Task brief
Repeat the entries below exactly. Begin with the first line and end with the line that contains "A phenylalanine on".

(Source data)
•••

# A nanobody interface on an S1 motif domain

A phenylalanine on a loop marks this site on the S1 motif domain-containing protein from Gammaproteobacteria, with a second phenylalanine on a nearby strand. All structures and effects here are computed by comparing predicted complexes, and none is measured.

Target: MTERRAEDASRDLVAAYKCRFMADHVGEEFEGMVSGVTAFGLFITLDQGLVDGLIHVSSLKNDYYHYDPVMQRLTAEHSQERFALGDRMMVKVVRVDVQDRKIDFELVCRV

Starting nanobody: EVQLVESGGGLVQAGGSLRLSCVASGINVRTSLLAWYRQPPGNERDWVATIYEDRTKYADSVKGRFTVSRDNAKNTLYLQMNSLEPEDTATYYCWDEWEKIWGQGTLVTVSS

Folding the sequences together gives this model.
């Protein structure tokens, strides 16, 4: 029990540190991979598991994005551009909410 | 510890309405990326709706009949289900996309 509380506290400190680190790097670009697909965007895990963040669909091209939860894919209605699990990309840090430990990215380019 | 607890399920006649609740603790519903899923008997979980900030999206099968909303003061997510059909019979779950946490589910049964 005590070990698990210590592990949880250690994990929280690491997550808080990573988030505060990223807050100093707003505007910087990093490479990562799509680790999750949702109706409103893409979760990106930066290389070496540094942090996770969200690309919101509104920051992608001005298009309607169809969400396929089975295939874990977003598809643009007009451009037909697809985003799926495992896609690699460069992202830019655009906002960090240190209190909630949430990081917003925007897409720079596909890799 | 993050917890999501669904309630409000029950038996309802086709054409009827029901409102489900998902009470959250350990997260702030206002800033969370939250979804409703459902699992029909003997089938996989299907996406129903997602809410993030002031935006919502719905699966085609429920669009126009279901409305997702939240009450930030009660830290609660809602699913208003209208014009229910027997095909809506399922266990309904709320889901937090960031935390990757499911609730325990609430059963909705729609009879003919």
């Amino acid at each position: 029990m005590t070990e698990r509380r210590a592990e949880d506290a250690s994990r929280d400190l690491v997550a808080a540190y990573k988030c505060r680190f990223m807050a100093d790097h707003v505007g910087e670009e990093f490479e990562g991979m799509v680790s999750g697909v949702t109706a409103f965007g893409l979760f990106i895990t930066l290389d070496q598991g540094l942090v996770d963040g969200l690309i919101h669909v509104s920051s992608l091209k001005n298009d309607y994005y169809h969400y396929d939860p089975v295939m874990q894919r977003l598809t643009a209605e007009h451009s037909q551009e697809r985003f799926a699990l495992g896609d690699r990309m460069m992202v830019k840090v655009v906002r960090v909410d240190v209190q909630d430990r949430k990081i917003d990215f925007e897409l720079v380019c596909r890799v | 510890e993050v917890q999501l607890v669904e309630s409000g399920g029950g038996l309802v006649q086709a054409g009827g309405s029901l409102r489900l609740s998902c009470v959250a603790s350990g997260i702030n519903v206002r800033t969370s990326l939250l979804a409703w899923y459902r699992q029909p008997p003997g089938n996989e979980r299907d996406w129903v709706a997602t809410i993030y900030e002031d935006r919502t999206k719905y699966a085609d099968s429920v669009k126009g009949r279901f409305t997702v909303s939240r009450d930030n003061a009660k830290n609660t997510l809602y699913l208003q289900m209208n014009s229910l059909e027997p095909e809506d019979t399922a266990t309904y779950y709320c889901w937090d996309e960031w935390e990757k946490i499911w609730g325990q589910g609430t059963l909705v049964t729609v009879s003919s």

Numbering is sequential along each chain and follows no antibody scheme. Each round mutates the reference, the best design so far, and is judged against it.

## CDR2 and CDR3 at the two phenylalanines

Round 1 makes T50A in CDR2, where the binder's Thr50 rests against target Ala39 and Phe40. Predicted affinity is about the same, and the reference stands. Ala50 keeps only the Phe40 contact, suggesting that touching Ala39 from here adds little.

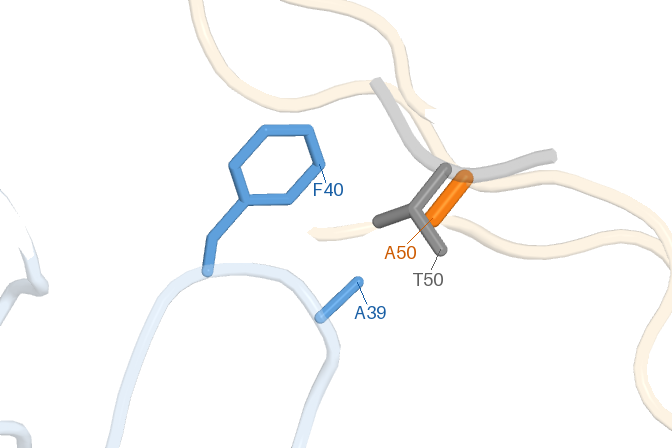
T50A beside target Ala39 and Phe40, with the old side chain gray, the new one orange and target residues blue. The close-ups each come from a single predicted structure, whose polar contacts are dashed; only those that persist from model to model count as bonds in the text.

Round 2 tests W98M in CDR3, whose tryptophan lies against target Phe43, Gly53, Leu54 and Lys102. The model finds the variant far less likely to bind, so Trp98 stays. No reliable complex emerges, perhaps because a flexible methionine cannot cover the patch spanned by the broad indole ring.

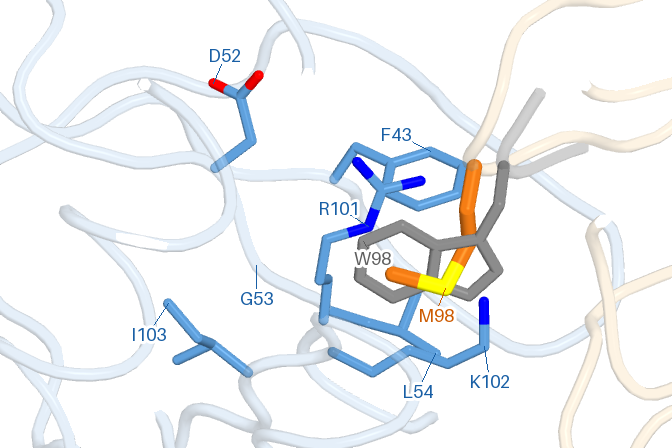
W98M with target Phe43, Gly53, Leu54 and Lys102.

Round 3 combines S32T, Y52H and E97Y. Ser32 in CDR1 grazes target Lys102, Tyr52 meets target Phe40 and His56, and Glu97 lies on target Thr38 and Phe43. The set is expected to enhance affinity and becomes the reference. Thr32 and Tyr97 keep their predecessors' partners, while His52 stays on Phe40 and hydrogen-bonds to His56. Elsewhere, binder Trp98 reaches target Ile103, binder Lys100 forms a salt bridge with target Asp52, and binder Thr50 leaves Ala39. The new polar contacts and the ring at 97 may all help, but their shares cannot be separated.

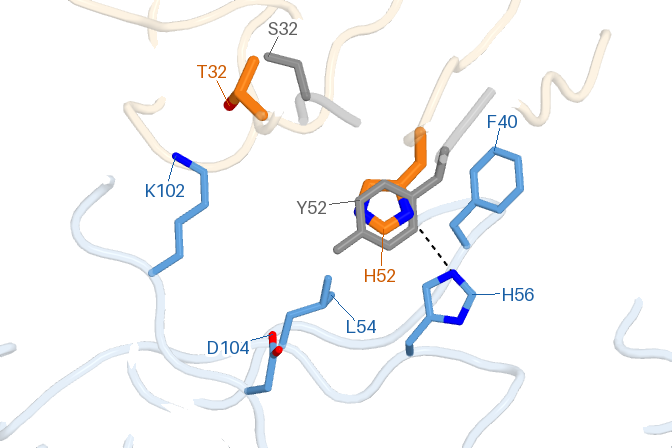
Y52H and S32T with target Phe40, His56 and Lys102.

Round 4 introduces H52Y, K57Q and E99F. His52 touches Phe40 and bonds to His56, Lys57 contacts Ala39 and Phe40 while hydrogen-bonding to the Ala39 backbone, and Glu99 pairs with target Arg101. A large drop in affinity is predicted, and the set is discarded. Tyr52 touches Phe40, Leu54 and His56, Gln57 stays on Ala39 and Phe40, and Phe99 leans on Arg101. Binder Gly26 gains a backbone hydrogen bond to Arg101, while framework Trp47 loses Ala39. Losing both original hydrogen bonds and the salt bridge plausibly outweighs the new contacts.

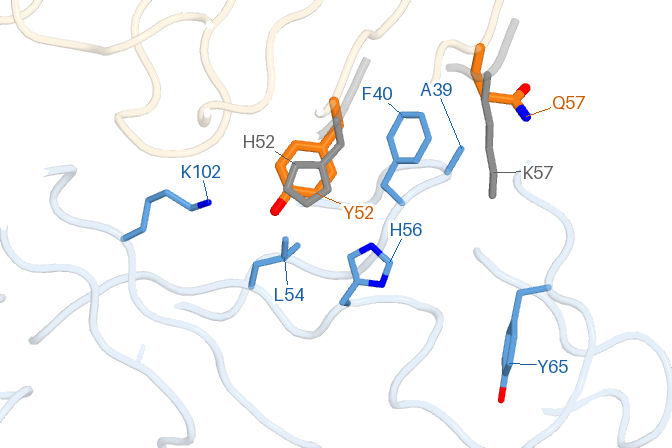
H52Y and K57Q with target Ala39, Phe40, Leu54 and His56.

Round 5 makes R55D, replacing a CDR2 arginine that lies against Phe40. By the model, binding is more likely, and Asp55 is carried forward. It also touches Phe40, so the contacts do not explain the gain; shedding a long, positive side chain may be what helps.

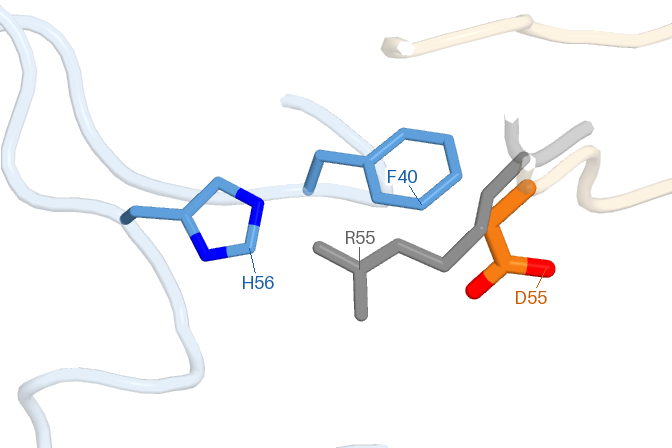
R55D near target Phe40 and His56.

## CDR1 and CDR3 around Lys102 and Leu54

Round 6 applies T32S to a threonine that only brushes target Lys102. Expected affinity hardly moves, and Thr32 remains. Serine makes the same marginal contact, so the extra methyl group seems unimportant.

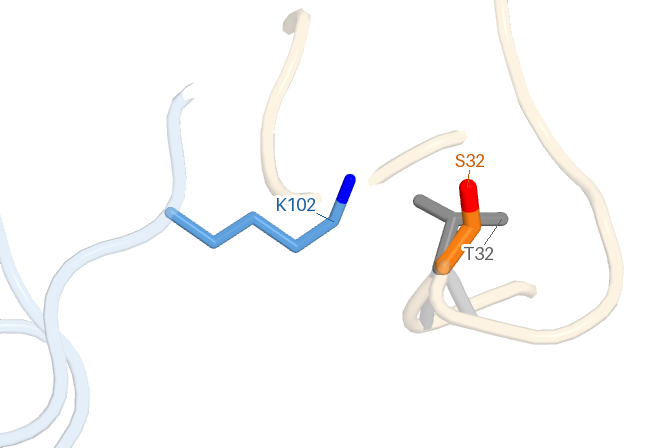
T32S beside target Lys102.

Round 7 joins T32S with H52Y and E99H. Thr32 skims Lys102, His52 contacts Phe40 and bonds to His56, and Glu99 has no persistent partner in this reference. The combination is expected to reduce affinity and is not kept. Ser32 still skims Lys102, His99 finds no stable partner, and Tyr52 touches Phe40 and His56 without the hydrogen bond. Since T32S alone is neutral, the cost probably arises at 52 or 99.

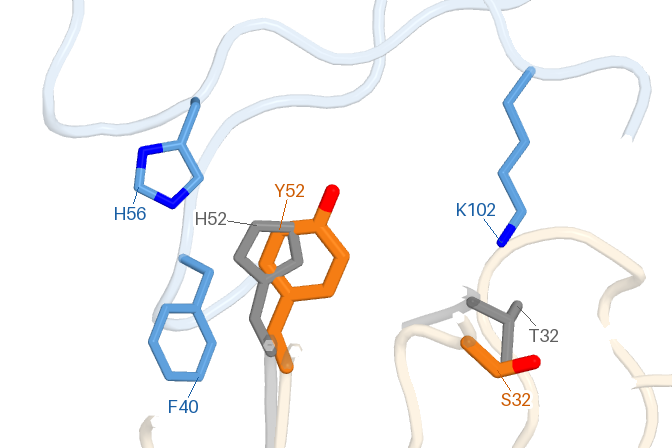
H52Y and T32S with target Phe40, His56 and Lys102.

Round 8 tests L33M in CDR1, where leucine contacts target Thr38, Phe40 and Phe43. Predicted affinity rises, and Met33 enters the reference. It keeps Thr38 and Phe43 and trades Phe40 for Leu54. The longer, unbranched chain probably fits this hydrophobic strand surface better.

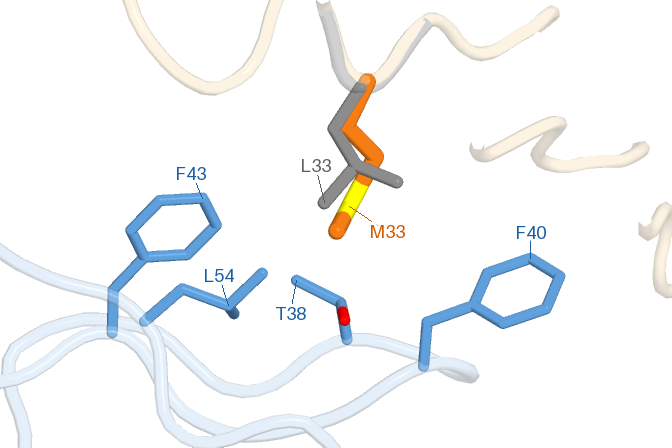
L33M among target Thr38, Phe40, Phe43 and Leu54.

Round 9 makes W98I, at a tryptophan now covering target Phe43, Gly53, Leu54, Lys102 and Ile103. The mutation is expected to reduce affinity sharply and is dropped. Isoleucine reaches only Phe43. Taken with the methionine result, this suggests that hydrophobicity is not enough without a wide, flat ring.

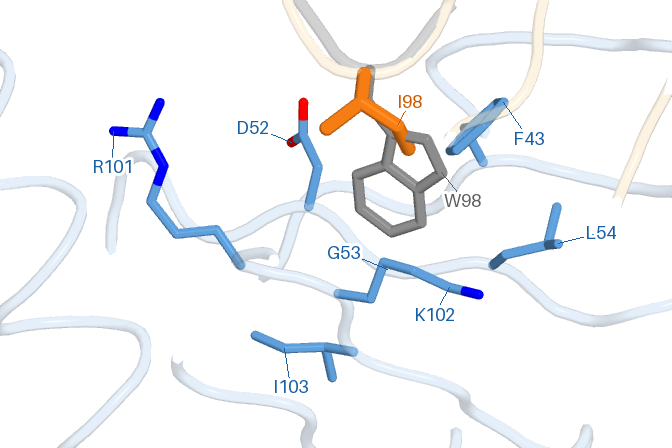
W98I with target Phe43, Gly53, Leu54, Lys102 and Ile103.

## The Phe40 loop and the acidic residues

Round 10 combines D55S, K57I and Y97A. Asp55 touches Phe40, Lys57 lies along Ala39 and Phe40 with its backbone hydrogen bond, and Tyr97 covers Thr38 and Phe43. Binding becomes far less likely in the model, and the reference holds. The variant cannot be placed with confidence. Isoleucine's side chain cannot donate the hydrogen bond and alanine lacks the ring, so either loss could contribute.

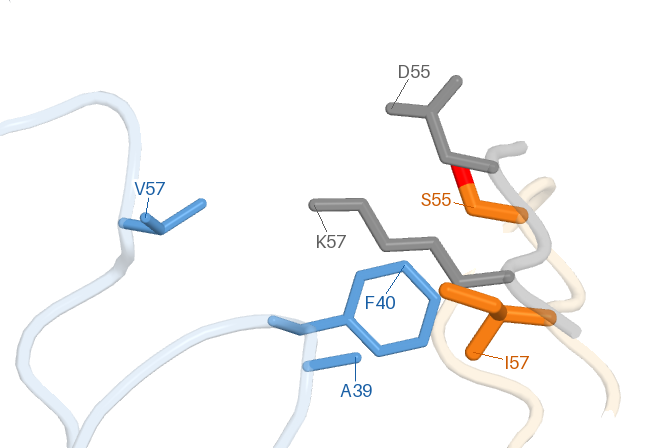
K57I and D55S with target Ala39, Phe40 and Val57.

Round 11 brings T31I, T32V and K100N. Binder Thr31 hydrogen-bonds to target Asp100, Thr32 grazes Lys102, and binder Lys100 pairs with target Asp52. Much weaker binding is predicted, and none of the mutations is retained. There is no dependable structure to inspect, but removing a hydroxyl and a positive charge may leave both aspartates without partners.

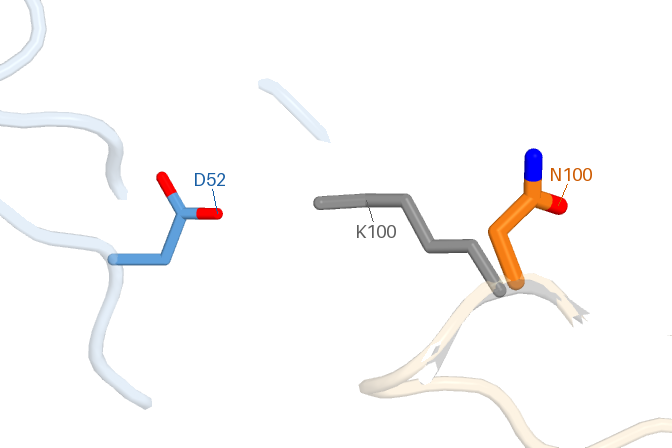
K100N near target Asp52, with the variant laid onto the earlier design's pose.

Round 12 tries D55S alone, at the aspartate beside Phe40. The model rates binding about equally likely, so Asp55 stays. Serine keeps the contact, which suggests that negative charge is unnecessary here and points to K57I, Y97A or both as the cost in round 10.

•••

Solution for this exercise
# A nanobody interface on an S1 motif domain

A phenylalanine on a loop marks this site on the S1 motif domain-containing protein from Gammaproteobacteria, with a second phenylalanine on a nearby strand. All structures and effects here are computed by comparing predicted complexes, and none is measured.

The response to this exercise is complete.